Miriam ran upstairs into her bedroom, went to the little box in which she kept her treasures, unlocked it, took out the little note—the only note she had ever had from him—read it again and again, and then tore it into twenty pieces, each one of which she picked up and tried to put together. She then threw herself on the bed, and for the first time in her life was overcome with hysterical tears. She dared not confess to herself what she wanted. She would have liked to cast herself at his feet; but notwithstanding her disbelief in form and ceremony, she could not do it. She cursed the check which had held her so straitly while she was talking with him, and cursed him that he dealt with her so lightly. The continued sobbing at last took the heat out of her, and she rose from her bed, collected the pieces of the note, went downstairs, and put them one by one deliberately in the fire.
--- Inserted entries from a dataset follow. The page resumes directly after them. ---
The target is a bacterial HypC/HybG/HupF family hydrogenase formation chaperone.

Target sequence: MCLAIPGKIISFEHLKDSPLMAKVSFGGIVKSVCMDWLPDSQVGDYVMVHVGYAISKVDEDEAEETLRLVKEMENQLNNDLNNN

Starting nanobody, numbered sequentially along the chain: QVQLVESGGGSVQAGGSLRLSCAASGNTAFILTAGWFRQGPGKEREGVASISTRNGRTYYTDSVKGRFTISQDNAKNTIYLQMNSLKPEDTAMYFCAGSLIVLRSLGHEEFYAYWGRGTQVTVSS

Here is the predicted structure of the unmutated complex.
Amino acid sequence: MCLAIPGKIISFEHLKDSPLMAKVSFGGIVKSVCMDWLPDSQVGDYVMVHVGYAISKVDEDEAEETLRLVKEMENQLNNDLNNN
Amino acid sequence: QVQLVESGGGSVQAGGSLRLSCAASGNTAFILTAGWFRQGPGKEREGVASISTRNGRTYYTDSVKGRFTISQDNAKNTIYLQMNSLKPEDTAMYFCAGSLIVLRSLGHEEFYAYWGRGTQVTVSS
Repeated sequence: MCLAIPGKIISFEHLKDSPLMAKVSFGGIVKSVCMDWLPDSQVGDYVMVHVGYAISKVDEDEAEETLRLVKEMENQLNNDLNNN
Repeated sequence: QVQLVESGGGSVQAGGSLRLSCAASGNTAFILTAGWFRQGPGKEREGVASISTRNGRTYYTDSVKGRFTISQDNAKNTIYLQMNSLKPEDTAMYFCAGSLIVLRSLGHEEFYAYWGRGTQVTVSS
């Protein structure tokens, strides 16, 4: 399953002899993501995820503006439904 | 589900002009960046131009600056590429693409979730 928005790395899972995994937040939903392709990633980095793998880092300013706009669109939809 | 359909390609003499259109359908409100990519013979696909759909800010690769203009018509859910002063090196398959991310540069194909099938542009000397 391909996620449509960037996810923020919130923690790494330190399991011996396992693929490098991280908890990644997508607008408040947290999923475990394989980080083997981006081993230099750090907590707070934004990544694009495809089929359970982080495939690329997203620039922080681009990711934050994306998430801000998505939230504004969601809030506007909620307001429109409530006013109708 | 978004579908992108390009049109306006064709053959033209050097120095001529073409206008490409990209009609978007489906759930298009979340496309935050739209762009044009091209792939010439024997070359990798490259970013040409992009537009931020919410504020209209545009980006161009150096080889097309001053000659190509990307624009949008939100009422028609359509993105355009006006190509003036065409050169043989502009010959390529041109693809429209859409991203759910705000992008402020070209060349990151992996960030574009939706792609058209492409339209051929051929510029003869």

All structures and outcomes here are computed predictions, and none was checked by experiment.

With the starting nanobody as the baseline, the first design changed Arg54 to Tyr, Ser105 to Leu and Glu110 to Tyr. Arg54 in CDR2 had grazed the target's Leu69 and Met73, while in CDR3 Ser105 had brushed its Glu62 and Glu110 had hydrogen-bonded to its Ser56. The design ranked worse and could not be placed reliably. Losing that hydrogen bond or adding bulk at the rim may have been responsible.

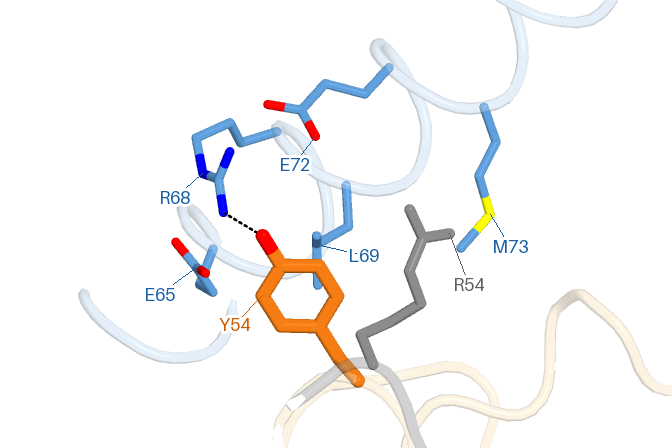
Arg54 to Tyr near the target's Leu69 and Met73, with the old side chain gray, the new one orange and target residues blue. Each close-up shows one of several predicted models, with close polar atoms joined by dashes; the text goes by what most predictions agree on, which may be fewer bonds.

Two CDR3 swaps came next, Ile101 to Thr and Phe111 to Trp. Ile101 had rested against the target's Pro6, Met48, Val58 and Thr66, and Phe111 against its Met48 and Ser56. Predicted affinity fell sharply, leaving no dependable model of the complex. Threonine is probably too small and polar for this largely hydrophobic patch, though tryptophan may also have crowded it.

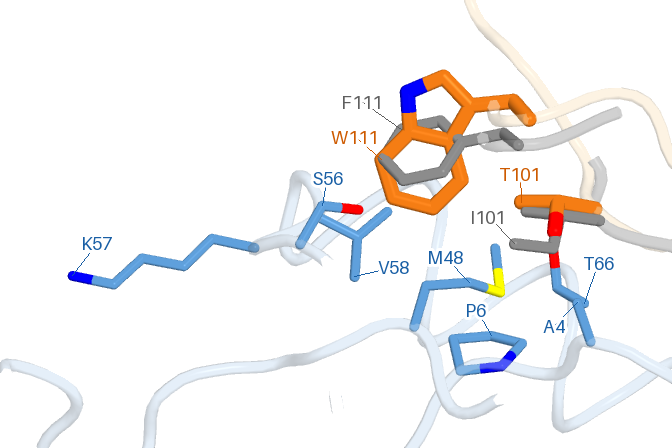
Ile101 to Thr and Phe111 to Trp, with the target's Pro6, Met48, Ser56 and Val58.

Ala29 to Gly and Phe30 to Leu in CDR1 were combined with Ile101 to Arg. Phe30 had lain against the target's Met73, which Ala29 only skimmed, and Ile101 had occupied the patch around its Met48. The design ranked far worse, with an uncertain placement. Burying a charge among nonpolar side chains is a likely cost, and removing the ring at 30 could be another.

It was time now that they should seriously consider how they stood. Andrew had nothing to do, and the wages paid him in advance were nearly exhausted. They decided that they would move into cheaper lodgings. They had some difficulty in finding any that were decent but they obtained three miserable rooms at the top of a house occupied by a man who sold firewood and potatoes in one of the streets running out of the Blackfriars Road. They left Miss Tippit without bidding her good-bye, for she was still unwell, and in bed. They actually began to know what poverty was, but Miriam as yet did not feel its approach. There were thoughts and hopes in her which protected her against all apprehension of the future, although the cloud into which they must almost inevitably enter was so immediately in front of her.